Assignment: Will you return, word for word, only the lines from the top of the data below down to and including the one with "A model of the"?

Dataset extract Start Marker

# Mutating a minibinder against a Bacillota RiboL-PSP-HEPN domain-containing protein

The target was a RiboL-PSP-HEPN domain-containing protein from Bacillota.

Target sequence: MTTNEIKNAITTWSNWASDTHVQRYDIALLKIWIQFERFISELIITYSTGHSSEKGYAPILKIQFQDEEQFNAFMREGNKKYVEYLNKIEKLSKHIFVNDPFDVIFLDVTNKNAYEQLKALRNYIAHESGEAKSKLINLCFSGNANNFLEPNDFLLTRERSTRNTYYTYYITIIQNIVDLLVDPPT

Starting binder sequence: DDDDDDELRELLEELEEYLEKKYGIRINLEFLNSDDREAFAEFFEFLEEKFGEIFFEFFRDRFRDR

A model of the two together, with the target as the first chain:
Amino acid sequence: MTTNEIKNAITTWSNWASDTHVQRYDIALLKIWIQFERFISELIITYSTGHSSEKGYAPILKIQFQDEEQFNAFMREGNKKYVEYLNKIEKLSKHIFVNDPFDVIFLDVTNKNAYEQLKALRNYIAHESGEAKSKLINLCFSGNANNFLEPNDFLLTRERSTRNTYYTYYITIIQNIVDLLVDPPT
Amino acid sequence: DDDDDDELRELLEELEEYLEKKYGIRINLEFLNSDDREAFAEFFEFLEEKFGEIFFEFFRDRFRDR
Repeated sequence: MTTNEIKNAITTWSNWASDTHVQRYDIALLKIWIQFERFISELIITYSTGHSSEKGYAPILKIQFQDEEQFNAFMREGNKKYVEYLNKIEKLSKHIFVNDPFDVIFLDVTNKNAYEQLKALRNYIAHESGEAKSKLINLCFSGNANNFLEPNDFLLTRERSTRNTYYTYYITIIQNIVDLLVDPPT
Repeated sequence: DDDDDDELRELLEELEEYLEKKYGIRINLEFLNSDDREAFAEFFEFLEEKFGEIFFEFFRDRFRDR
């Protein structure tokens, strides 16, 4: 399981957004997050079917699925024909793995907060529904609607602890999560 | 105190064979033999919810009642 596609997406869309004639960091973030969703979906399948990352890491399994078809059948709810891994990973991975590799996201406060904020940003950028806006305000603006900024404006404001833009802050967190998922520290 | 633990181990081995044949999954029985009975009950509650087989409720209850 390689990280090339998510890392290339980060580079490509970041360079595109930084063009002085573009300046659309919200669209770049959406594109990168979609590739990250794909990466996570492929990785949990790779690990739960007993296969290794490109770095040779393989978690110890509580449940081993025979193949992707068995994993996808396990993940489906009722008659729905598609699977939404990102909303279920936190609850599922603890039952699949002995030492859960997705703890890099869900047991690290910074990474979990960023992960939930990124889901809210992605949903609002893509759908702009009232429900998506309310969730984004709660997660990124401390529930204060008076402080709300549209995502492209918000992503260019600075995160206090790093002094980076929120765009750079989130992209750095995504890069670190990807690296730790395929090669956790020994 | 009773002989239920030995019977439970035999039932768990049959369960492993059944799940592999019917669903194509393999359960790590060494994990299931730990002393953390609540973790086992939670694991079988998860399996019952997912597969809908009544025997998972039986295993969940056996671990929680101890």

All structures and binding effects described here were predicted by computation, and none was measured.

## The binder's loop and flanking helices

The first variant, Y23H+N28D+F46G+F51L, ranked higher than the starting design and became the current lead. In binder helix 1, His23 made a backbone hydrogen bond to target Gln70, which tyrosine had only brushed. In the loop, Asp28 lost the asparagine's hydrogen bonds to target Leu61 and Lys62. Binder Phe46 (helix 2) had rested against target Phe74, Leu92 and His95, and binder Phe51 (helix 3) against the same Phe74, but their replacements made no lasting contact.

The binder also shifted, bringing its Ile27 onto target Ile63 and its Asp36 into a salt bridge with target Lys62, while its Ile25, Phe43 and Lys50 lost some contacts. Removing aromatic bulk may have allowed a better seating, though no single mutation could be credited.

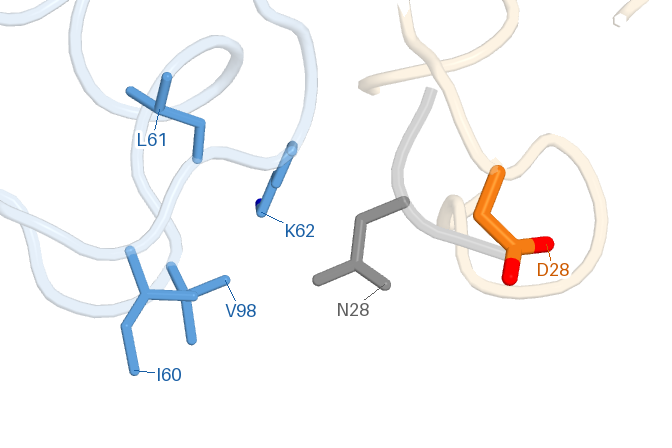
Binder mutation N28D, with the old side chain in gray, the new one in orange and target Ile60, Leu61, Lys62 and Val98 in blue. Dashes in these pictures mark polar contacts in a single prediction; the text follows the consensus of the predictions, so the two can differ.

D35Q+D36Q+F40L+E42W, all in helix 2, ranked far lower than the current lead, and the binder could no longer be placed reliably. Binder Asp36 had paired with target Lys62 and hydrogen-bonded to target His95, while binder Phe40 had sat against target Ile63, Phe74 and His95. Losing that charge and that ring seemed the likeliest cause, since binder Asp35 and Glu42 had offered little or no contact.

Dataset extract End Marker

Answer to this task:
# Mutating a minibinder against a Bacillota RiboL-PSP-HEPN domain-containing protein

The target was a RiboL-PSP-HEPN domain-containing protein from Bacillota.

Target sequence: MTTNEIKNAITTWSNWASDTHVQRYDIALLKIWIQFERFISELIITYSTGHSSEKGYAPILKIQFQDEEQFNAFMREGNKKYVEYLNKIEKLSKHIFVNDPFDVIFLDVTNKNAYEQLKALRNYIAHESGEAKSKLINLCFSGNANNFLEPNDFLLTRERSTRNTYYTYYITIIQNIVDLLVDPPT

Starting binder sequence: DDDDDDELRELLEELEEYLEKKYGIRINLEFLNSDDREAFAEFFEFLEEKFGEIFFEFFRDRFRDR

A model of the two together, with the target as the first chain:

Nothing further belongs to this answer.